If a dispute progresses through multiple stages, this paper trail is your case.
Need Help?
If you are unsure how to begin or the process feels difficult to navigate on your own, you do not have to handle it alone.
Our team assists investors in organising evidence, preparing structured complaint filings, navigating SCORES and SMART ODR, and pursuing arbitration when required.
Register with us, and we will guide you through every step.
Conclusion
Filing a complaint against Manish Goel is not complicated, but it does require being organised and moving through the process methodically.
The case is notable because it is unusually well-documented in the public record.
Two SEBI orders, a Securities Appellate Tribunal judgment, a recovery certificate, and a formal Notice of Demand all form part of a regulatory trail that gives individual complainants a stronger foundation than is available in most advisory disputes.

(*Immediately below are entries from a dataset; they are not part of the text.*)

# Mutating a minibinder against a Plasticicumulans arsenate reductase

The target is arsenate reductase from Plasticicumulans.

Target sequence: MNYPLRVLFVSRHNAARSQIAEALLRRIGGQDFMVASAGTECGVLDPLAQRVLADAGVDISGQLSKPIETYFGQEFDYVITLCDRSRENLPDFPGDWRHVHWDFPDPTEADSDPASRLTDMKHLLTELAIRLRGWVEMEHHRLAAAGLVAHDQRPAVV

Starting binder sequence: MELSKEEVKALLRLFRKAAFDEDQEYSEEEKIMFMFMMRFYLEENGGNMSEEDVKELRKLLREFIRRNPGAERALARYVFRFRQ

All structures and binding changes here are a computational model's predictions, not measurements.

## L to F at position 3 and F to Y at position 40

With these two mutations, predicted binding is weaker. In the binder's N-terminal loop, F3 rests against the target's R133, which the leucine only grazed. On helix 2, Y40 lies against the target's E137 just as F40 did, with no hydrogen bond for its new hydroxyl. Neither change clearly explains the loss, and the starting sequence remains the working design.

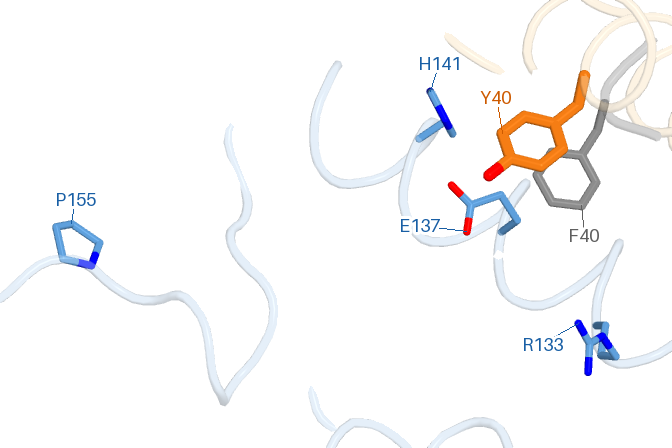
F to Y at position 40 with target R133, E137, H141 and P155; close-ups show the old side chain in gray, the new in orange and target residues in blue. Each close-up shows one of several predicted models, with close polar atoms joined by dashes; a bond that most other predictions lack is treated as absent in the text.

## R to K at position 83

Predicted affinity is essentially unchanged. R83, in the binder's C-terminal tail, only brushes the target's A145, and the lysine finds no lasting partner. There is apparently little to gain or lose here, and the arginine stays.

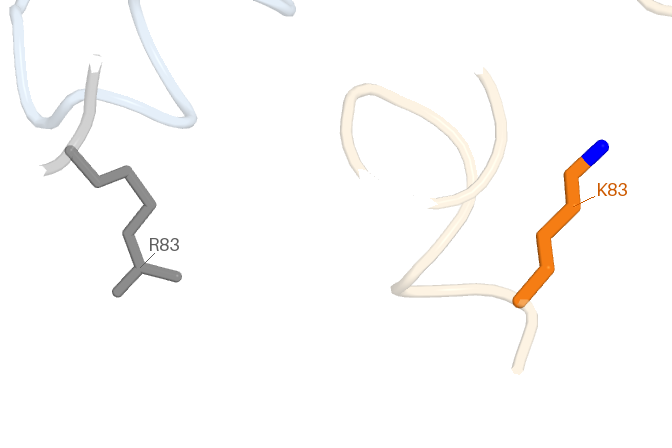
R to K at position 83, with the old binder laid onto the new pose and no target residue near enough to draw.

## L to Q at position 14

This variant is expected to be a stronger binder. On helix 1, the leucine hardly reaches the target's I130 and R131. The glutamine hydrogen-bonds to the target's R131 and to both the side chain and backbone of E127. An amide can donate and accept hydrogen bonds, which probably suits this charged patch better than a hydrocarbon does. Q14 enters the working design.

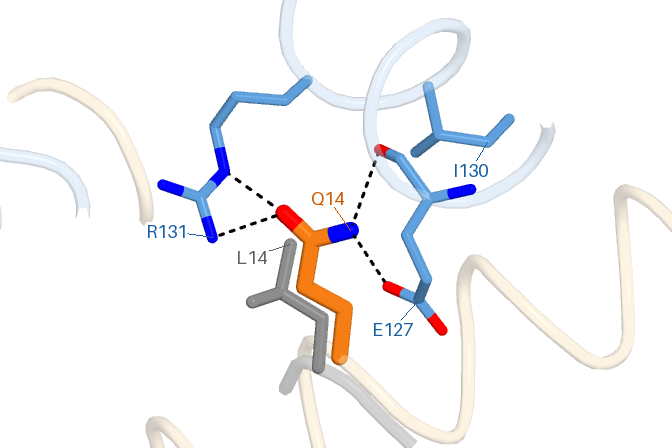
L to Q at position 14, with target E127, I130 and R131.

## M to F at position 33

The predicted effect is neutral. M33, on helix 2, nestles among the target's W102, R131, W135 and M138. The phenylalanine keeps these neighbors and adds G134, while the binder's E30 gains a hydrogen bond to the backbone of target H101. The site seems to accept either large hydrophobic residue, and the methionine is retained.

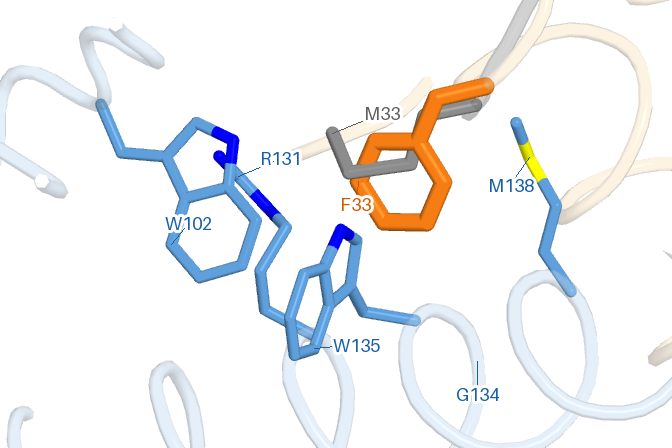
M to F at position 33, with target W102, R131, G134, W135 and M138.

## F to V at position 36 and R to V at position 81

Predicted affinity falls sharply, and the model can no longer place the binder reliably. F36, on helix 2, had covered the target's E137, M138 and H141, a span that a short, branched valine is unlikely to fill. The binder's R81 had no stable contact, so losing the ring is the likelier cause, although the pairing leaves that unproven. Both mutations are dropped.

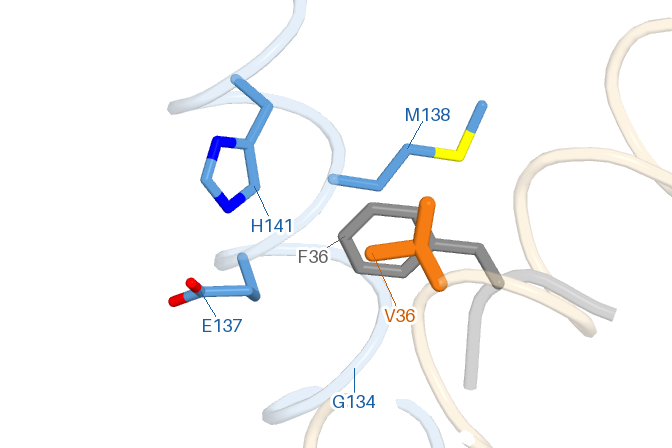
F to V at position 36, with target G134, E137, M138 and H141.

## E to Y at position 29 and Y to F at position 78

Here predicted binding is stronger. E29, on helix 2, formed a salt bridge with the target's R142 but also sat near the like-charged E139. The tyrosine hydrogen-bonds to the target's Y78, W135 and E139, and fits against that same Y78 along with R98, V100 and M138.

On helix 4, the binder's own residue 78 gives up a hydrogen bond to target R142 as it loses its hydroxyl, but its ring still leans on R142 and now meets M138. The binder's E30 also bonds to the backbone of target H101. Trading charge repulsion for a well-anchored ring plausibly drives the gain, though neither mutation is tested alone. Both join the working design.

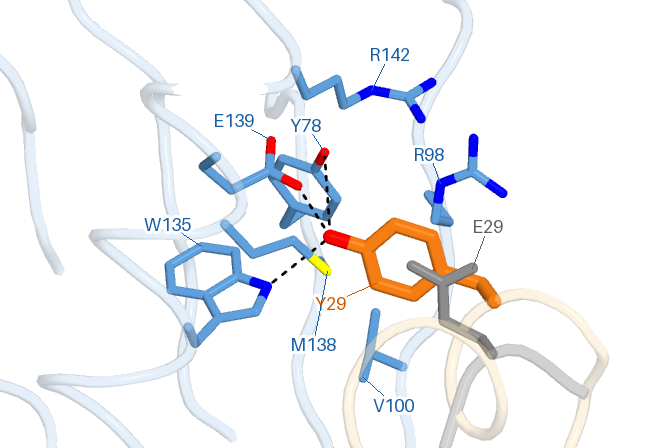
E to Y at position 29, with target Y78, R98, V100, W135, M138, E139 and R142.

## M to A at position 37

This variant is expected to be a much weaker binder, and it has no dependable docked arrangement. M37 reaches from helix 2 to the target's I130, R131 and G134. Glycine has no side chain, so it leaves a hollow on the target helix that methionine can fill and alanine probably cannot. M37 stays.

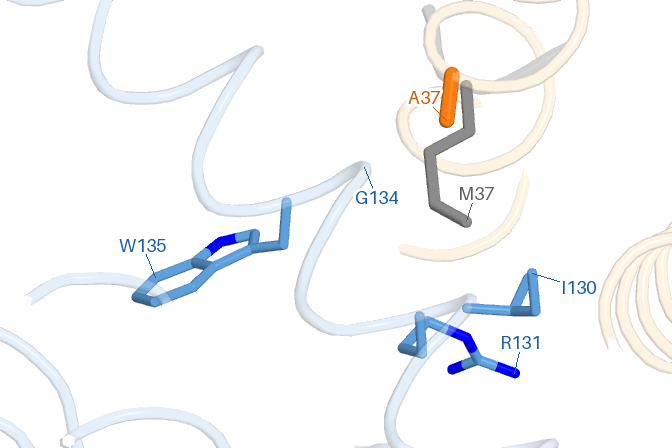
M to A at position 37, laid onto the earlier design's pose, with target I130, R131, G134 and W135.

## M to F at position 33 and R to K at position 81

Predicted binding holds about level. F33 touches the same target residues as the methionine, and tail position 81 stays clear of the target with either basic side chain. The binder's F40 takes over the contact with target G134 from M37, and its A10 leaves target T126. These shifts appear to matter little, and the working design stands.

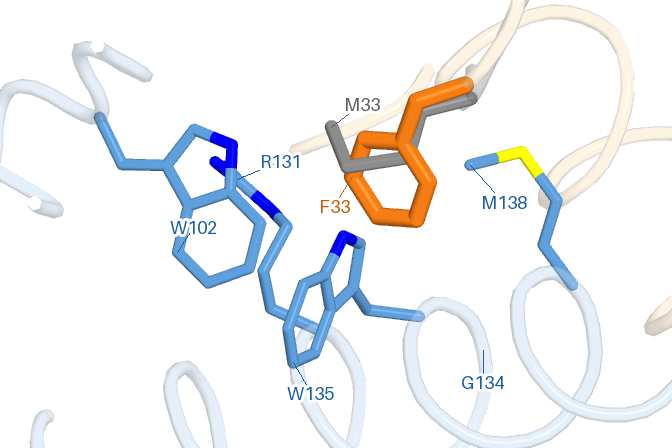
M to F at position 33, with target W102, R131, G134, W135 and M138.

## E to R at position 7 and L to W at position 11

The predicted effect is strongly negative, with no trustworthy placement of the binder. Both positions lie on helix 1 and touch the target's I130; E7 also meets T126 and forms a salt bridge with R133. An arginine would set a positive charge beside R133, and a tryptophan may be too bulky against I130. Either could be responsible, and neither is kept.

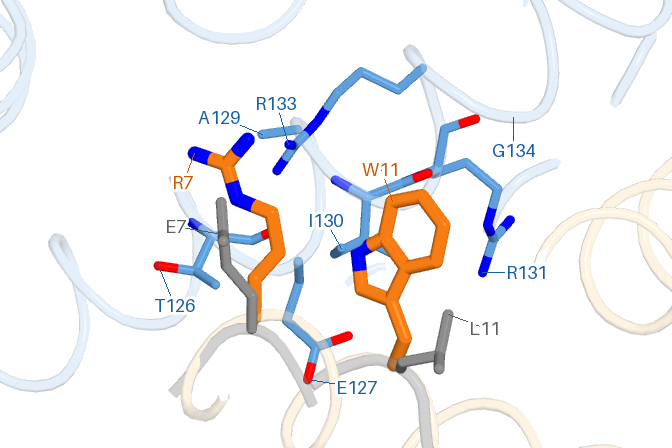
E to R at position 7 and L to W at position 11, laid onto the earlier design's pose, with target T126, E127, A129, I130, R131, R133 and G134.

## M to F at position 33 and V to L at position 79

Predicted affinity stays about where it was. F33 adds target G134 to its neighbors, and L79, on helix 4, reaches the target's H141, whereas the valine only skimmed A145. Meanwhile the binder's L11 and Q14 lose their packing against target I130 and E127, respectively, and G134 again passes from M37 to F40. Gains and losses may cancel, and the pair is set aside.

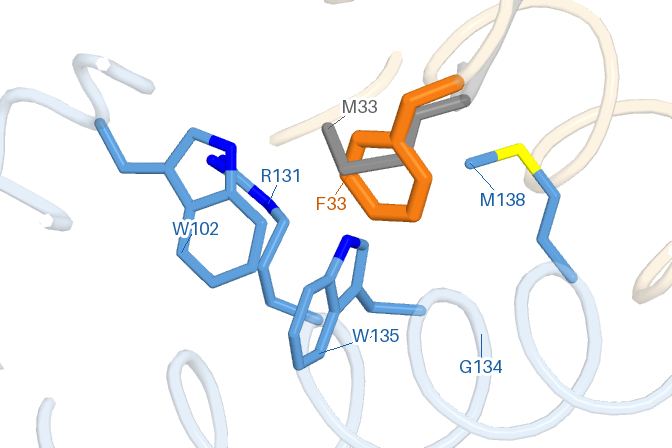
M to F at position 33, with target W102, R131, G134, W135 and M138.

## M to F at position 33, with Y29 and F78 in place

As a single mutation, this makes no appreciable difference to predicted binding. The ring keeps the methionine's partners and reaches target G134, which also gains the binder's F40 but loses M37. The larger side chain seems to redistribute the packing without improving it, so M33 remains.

SEBI’s Adjudicating Officer described Manish Goel’s conduct as showing “blatant disregard for the interest of their clients.”
That is not a phrase regulators use lightly, and it reflects the seriousness with which SEBI viewed both the assured return promises and the complete absence of research documentation for paid recommendations.
If you have experienced any of the patterns: promised returns that did not materialise, recommendations without research reports, a KYC process that never happened, or subscriptions that felt misrepresented, the formal channels to seek redress are structured specifically for situations like yours.
Start by preserving every piece of communication you have. Then work through the steps in sequence: direct complaint, SEBI SCORES, SMART ODR, and if needed, arbitration.
Each step builds on the last.
Your money deserves accountability. The question is whether you take the first step.